The joint venture, to be called RF360 Holdings Singapore Pte. Ltd. (RF360 Holdings), will draw upon TDK's capabilities in micro-acoustic RF filtering, packaging and module integration technologies and Qualcomm's expertise in advanced wireless technologies to serve customers with leading-edge RF solutions into fully integrated systems. This will enable Qualcomm to accelerate its strategy to provide original equipment manufacturers across its business segments with fully integrated systems that will enable them to delivery at scale and on a quicker timeframe.
The agreement is contingent upon regulatory approvals and other closing conditions and is expected to close by early 2017. Qualcomm and TDK also plan to expand their collaboration around key technology fields, including sensors and wireless charging.

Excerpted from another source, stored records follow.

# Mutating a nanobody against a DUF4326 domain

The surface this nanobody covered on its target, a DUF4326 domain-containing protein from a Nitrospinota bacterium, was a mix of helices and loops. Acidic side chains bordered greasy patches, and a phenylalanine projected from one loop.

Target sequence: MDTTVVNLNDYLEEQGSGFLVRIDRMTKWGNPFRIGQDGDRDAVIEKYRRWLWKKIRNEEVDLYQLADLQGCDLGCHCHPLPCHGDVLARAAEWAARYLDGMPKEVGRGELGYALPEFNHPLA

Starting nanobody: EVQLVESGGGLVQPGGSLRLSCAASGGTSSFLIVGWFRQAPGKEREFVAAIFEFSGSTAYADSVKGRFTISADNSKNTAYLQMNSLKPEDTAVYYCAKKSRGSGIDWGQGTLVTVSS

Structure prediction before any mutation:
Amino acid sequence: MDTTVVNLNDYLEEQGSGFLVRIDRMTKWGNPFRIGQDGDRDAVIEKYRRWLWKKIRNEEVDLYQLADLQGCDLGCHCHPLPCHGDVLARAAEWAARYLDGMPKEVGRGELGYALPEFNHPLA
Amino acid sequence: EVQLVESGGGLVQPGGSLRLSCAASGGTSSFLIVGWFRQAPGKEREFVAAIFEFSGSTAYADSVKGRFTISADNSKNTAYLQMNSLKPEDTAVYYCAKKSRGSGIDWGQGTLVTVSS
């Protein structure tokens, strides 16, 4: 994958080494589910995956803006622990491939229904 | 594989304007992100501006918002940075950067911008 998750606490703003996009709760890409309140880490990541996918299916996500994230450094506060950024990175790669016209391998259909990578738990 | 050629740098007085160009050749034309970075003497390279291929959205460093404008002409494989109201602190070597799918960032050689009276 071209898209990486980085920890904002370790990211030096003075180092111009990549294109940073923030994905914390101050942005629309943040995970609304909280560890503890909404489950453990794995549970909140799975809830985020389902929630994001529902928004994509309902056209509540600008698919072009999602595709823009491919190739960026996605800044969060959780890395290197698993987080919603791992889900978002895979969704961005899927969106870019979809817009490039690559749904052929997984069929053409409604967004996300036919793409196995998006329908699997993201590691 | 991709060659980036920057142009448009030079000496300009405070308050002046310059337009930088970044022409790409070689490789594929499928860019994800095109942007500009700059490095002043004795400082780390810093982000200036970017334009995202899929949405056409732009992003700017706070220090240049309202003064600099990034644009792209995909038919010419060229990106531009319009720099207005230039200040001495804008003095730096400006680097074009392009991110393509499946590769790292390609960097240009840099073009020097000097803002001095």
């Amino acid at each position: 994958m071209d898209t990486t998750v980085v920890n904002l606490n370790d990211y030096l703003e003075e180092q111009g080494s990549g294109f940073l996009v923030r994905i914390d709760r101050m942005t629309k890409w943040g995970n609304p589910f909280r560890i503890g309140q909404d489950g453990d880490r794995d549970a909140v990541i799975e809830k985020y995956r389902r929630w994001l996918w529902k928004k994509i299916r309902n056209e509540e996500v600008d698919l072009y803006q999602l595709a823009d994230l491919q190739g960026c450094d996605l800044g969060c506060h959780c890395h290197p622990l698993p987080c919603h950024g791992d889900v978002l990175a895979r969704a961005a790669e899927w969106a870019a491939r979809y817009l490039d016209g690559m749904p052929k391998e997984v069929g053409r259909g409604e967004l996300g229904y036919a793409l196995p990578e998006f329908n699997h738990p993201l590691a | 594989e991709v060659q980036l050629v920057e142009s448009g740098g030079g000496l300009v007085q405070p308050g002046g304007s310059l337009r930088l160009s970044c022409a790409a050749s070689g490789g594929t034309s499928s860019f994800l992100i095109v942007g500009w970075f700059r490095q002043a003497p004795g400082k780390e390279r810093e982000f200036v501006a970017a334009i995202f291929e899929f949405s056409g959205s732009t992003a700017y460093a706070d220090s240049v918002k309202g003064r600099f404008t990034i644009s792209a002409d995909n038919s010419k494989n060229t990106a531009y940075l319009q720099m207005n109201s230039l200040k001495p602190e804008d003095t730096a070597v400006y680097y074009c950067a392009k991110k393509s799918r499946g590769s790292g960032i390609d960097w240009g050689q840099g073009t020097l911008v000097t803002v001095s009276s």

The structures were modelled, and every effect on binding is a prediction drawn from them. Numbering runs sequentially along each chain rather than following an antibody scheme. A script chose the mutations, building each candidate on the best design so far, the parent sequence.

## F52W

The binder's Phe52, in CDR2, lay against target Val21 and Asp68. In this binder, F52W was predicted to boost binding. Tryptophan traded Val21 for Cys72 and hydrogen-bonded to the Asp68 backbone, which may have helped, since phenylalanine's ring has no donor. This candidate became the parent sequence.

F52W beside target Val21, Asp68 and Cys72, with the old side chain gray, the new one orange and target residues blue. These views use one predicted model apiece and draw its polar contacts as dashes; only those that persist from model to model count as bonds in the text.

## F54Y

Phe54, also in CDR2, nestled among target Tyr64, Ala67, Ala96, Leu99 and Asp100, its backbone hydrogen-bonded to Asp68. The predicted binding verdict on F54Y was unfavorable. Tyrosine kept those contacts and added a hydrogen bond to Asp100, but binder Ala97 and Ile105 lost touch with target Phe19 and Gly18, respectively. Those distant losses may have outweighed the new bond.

RF360 Holdings will initially be owned 51 percent by Qualcomm Global Trading PTE. Ltd. (QGT) and 49 percent by EPCOS AG, a wholly-owned subsidiary of TDK (EPCOS). As part of their agreement, filter and module design and manufacturing assets, plus related patents, will be carved out from TDK and its subsidiaries and be largely acquired by RF360 Holdings, with certain assets being acquired directly by Qualcomm affiliates. QGT has an option to acquire (and EPCOS has an option to sell) the remaining interest in the joint venture 30 months after the closing date.
Giving effect to the payments to be made at the closing, additional future payments to TDK based on sales by the joint venture of RF filter functions, as well as Qualcomm and TDK’s joint collaboration efforts, and assuming QGT’s exercise of its option to acquire EPCOS’ interest in the joint venture, the aggregate transaction value is expected to be approximately $3 billion US dollars.

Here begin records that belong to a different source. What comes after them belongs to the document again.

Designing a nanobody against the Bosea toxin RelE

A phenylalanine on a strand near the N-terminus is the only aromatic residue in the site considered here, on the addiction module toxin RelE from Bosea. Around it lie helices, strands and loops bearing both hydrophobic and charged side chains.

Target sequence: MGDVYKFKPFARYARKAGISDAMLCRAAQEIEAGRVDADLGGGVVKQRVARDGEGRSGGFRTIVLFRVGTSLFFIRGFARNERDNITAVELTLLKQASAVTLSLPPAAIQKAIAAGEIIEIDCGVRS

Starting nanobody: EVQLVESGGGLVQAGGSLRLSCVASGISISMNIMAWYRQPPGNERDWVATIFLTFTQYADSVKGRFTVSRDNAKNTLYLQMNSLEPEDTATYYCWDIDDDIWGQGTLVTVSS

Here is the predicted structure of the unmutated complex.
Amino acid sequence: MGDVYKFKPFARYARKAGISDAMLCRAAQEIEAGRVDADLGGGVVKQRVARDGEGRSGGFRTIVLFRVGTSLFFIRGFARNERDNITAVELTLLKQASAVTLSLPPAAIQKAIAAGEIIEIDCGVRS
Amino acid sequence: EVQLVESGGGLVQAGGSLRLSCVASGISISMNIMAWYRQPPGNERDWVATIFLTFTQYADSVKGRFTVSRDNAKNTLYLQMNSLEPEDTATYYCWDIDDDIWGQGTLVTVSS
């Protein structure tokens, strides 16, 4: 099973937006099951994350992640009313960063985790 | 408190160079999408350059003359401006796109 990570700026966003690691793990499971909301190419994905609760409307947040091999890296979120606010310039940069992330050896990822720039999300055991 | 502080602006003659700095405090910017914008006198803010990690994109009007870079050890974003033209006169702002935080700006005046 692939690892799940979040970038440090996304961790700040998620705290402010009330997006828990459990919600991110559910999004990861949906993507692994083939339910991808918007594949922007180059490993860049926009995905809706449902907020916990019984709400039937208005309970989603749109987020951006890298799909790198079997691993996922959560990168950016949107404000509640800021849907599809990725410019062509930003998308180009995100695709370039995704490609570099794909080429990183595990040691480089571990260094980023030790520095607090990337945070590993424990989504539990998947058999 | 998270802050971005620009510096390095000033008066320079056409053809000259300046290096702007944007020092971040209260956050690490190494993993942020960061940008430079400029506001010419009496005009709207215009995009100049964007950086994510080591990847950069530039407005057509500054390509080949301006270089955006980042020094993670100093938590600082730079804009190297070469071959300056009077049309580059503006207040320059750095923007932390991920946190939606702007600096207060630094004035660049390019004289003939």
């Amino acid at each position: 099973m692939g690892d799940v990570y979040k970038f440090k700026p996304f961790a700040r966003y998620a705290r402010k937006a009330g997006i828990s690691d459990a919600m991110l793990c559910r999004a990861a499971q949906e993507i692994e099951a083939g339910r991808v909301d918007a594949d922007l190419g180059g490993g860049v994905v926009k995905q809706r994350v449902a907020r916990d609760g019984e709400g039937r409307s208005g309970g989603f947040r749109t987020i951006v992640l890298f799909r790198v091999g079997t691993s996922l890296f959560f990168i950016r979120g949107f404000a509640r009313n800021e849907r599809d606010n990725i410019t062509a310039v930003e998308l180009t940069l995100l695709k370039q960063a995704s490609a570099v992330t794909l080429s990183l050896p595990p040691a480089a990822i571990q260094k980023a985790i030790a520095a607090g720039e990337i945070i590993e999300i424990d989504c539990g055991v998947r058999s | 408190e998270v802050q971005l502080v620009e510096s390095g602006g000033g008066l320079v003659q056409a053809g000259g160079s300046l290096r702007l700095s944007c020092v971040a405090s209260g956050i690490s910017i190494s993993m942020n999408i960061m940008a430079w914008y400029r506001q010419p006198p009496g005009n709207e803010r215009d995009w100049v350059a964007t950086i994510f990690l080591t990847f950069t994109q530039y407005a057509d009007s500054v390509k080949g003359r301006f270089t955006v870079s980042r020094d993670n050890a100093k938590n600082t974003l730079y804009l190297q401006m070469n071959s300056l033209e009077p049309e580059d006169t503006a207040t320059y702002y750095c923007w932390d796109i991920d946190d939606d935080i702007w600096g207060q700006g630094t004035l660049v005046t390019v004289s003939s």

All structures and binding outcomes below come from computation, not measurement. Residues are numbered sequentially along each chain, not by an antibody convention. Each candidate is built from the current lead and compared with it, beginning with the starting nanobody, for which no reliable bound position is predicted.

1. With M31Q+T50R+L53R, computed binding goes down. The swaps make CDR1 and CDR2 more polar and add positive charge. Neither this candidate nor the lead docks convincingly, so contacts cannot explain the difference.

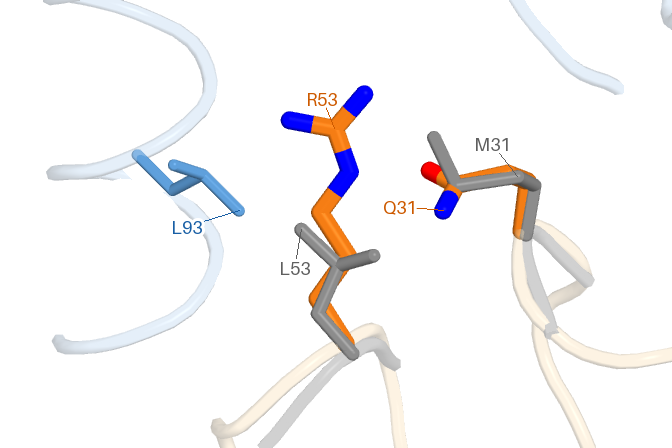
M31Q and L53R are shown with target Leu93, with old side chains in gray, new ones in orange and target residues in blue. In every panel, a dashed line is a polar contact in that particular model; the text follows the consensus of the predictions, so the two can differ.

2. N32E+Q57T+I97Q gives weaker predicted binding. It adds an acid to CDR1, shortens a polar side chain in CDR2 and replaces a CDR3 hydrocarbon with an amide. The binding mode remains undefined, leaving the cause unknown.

The DLA Piper team representing Qualcomm was led by Jeff Baglio, Mark Lehberg and Jon Olsen (San Diego). Given the nature of the transaction, the team included DLA Piper lawyers in 10 countries. In particular, the deal leads were supported by Benjamin Parameswaran and Isaschar Nicolaysen (Hamburg) on German corporate matters, Kamla Topsey (San Diego) and Burkhard Führmeyer (Frankfurt) on intellectual property matters, Alison Maxwell (Seattle) and Konrad Rohde (Frankfurt) on tax matters, Gregory Manter (San Diego) on IT implementation matters and Ute Krudewagen and Lily Zheng (Silicon Valley) on employment and employee benefits matters.